Aku lebih bahagia mendatangi makam orang-orang yg populer dgn kesalehannya. Setelah melaksanakan perjalanan sunyi, gue akan banyak merenung & mengkaji diri. Betapa mulia mereka yg telah meninggal dlm kebaikan. Makamnya banyak dikunjungi orang & didoakan.
Membayangkan makamku kelak, terpencil di kebun bambu, tak seorang pun yg berziarah, tak keluargaku sekalipun. Betapa mengenaskan. Sejak itu, keinginanku menjadi orang saleh begitu menggebu. Aku melaksanakan banyak ritual ibadah, berbuat baik pada sesama, & menjaga mulutku untuk berkata-kata baik saja. Perubahanku yg secara tiba-tiba tentu mengagetkan banyak orang. Siapa yg tak kenal aku? Perempuan binal, pengganggu suami orang.
Jauh sebelum ini, sobat-sahabat wanita menjauhiku. Mereka takut gue merebut para suami tanpa ampun. Mereka yg masih gadis pula menganggapku sebagai tentangan berat yg tak gampang untuk dikalahkan. Tapi, semenjak sering melakukan perjalanan sunyi, gue merasa maut begitu erat & mengerikan. Bukankah, katanya, malaikat maut mengintai kita 70 kali dlm sehari?
Dalam perjalanan kali ini, gue akan mendatangi makam seseorang di suatu desa nun jauh di kaki gunung. Dulu, katanya, orang ini ialah seorang preman. Namun, ia telah menerima hidayah. Dalam simpulan hidupnya, ia melakukan pertobatan. Semua harta ia sumbangkan untuk membuat tempat ibadah yg megah. Sebagian lagi ia sumbangkan pada penduduk desa daerah terakhir ia berdomisili. Sampai napas terakhir, ia tak memiliki apa-apa selain yg melekat di badan.
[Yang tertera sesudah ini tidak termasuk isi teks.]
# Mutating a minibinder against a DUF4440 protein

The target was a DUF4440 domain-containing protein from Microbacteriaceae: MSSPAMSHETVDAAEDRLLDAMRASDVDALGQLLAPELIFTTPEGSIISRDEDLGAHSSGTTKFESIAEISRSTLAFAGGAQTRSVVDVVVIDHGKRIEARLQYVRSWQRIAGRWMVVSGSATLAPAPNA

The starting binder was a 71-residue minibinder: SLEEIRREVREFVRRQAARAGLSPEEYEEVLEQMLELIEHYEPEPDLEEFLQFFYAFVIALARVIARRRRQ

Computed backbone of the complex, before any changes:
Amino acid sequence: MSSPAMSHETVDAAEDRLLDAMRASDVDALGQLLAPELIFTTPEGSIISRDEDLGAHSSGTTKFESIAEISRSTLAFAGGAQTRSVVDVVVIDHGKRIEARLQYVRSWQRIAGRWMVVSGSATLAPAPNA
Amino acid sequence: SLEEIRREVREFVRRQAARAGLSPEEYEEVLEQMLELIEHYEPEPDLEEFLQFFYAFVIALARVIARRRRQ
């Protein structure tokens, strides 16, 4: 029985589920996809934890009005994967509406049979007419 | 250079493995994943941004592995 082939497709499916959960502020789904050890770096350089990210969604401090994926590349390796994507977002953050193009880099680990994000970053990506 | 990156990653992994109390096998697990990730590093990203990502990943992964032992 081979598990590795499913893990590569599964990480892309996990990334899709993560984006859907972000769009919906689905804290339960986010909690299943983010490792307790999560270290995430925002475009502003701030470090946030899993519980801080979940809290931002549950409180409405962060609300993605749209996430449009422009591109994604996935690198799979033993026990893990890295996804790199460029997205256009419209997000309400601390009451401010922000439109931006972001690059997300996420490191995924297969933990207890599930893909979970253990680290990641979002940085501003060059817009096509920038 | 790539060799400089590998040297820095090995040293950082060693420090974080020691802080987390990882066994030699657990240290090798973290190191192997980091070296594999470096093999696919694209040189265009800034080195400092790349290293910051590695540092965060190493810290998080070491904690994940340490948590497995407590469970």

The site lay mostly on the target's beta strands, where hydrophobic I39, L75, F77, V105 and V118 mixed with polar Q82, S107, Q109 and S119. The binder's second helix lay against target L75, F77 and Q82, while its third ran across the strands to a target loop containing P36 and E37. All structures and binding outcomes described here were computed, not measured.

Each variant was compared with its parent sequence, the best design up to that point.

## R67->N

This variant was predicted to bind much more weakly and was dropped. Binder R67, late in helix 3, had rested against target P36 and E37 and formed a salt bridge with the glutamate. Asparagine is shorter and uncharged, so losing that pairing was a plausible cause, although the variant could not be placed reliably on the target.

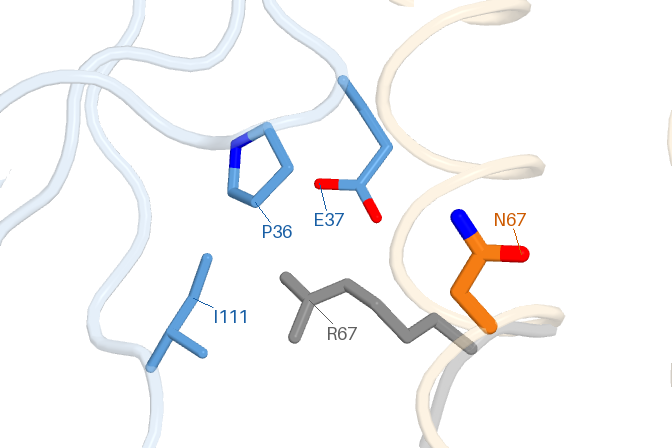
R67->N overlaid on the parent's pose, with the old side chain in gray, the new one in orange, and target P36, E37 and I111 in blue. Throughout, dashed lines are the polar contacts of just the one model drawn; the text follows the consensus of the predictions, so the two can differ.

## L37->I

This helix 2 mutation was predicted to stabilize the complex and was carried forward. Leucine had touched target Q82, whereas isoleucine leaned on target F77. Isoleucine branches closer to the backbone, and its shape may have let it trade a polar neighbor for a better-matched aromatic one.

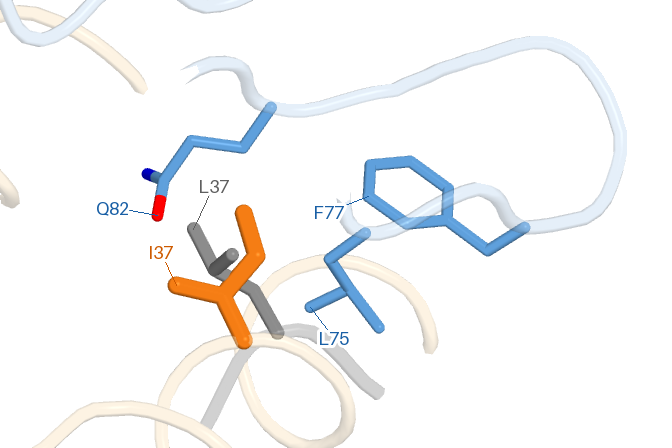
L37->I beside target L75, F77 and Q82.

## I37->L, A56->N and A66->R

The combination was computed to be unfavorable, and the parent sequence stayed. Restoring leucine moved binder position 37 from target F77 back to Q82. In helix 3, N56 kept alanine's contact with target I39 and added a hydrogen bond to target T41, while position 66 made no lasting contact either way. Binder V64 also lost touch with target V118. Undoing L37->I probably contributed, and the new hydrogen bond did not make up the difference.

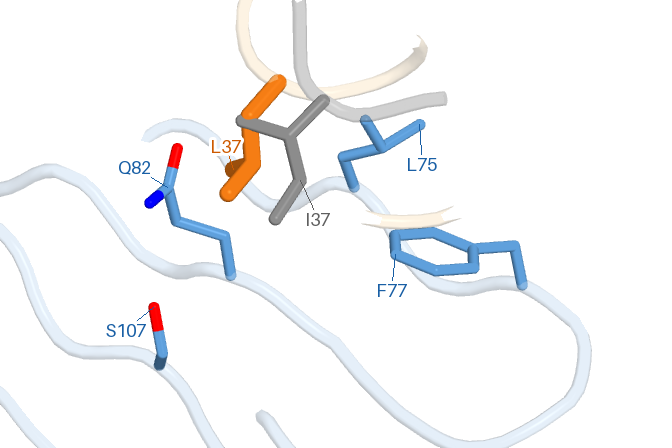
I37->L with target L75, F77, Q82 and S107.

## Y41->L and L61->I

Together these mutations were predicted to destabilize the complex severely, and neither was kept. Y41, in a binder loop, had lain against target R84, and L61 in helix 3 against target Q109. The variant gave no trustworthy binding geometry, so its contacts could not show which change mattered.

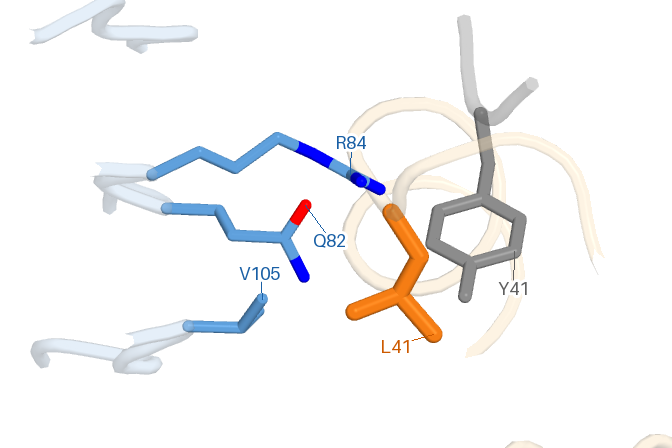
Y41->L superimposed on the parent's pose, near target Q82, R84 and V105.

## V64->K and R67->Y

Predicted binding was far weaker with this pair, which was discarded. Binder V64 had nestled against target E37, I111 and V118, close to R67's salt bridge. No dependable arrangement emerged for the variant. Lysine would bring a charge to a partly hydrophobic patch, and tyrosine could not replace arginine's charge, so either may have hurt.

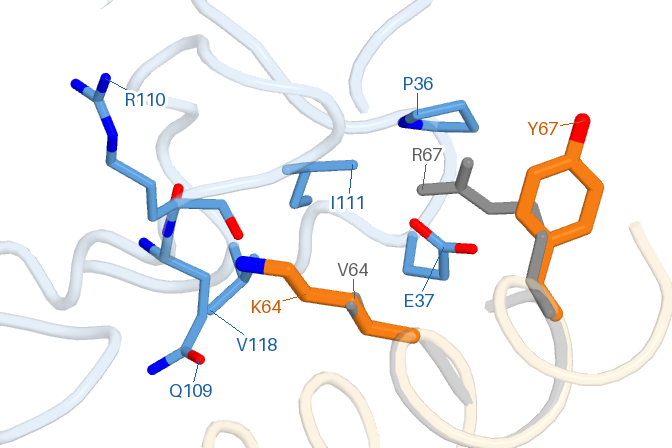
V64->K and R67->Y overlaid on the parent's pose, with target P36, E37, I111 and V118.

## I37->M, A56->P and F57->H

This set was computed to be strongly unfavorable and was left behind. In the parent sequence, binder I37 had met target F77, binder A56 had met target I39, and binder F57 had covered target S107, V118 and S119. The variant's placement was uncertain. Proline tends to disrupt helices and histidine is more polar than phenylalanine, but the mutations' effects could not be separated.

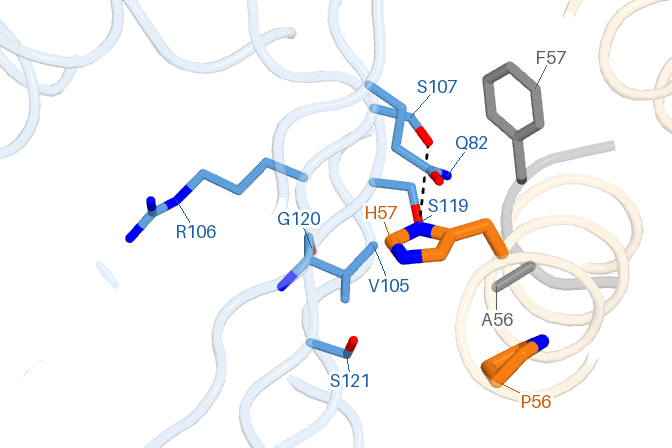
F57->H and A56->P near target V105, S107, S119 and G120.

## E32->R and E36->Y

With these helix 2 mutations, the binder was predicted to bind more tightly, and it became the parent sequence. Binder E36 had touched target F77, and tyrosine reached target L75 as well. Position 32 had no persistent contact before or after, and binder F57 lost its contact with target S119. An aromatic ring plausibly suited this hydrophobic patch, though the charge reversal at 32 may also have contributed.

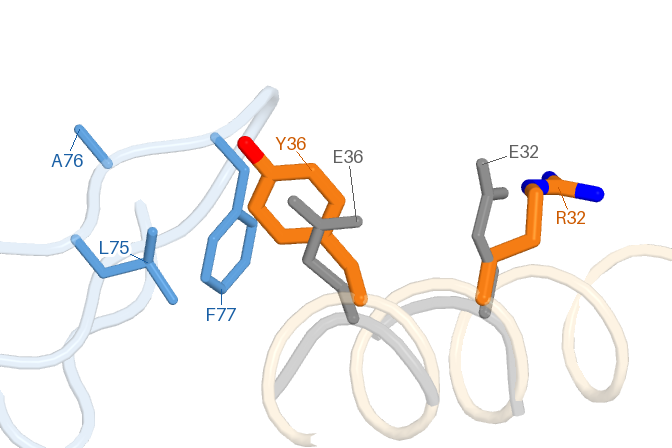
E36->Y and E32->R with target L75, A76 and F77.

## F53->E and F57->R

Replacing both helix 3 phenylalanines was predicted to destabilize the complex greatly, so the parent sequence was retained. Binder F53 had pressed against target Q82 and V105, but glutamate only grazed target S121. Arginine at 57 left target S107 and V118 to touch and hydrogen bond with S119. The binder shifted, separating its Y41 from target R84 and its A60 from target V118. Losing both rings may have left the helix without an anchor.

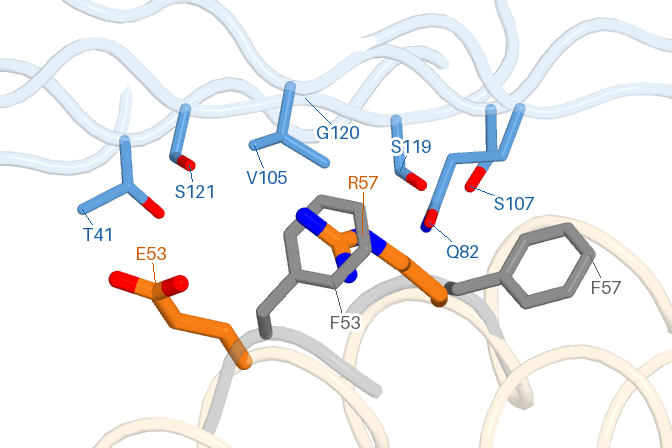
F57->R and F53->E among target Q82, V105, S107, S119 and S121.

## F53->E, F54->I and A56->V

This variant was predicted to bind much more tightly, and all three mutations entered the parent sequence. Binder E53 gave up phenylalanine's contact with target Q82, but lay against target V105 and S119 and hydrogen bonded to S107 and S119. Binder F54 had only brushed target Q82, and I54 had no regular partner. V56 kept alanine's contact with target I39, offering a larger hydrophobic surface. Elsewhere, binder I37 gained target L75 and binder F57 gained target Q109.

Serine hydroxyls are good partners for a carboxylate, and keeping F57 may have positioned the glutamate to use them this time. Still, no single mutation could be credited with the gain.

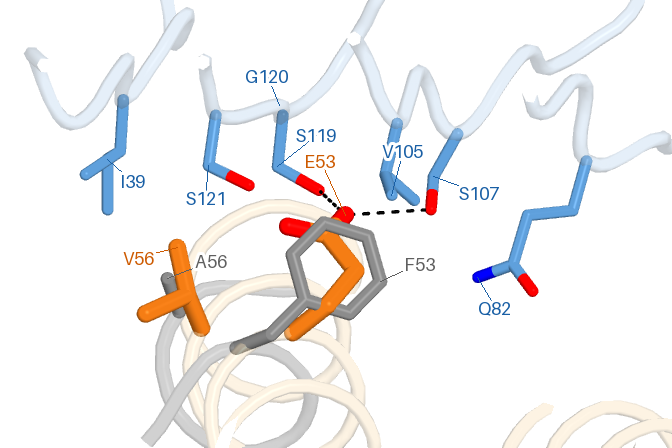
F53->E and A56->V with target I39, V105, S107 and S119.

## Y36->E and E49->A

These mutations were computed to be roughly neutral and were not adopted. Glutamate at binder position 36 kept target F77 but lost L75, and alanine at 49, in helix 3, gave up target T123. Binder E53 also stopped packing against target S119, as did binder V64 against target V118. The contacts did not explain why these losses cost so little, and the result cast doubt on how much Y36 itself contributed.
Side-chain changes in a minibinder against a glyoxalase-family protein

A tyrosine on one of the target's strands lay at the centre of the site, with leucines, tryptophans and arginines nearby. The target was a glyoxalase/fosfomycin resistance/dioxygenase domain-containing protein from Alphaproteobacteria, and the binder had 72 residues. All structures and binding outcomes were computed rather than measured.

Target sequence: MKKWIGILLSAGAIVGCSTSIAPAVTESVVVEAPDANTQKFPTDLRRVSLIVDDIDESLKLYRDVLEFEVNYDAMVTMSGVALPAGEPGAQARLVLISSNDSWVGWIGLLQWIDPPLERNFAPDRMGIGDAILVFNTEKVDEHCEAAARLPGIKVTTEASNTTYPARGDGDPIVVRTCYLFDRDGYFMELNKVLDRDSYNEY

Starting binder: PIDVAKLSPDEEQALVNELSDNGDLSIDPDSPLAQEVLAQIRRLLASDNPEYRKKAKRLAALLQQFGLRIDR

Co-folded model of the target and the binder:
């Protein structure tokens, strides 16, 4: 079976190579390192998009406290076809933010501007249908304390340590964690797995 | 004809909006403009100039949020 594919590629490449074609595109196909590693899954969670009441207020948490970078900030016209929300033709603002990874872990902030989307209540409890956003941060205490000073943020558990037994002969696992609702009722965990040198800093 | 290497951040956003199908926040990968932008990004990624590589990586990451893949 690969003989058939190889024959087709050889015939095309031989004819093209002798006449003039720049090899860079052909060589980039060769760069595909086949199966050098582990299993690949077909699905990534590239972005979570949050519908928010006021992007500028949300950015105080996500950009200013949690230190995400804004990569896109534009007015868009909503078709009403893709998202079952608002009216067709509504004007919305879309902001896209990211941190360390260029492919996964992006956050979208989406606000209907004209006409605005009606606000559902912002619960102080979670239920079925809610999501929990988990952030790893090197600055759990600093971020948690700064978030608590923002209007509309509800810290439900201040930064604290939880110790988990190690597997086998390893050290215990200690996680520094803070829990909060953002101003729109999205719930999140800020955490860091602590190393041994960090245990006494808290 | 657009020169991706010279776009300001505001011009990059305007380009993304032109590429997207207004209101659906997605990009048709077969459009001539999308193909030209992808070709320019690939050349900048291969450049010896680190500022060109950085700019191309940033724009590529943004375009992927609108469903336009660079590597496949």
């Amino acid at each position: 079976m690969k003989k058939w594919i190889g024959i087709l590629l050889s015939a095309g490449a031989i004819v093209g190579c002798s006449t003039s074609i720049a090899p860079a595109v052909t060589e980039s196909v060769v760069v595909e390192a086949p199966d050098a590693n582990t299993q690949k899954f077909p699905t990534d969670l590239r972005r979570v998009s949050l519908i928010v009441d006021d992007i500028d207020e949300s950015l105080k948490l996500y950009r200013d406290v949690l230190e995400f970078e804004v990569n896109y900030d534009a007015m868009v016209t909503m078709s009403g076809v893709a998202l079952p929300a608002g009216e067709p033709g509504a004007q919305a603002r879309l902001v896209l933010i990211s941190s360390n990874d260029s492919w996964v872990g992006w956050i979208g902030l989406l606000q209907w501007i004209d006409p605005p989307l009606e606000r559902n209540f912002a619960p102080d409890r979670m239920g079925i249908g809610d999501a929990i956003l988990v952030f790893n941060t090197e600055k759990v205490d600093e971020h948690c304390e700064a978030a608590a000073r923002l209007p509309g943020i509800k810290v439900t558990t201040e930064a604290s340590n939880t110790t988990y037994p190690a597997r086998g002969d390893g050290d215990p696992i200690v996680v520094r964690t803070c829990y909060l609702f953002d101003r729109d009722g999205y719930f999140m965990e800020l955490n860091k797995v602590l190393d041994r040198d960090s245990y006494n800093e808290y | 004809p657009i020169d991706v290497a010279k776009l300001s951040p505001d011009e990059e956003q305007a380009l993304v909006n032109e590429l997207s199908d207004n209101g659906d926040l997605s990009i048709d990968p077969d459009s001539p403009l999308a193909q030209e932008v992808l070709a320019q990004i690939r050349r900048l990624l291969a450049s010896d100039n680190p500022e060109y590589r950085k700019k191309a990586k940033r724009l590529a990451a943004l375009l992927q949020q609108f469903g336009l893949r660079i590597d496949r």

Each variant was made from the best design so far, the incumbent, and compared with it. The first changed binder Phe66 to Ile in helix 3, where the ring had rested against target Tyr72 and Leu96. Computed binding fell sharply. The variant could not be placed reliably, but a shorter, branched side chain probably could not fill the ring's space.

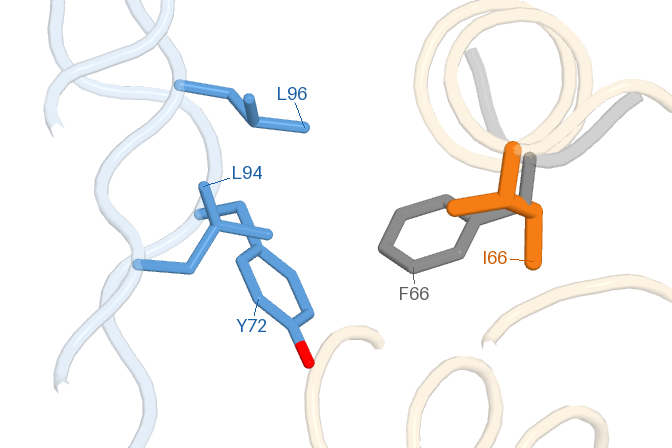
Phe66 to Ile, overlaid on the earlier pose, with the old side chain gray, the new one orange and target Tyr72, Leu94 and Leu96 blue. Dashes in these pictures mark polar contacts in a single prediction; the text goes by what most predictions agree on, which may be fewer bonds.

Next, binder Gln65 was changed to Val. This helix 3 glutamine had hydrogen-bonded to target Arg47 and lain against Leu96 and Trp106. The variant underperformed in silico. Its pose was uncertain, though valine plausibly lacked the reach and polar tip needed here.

Hatiku bergetar mendengar kisah Wa Ujan kepala rombongan kami. Makamnya sekarang banyak didatangi orang. Tentu dgn bermacam tujuan. Termasuk aku, sekadar ingin melaksanakan suatu perjalanan sebagai suatu renungan.
Di dlm mobil yg berpenumpang orang-orang bermaksud sama ini, gue duduk di jok paling depan sebelum sopir. Seperti mobil elf pada umumnya, si pemilik mobil sering membuat jok perhiasan di belakang sopir sehingga para penumpang duduk berhadapan. Dan pria di balik masker itu sepertinya sengaja duduk di depanku. ia mempunyai sepasang mata yg sangat tajam.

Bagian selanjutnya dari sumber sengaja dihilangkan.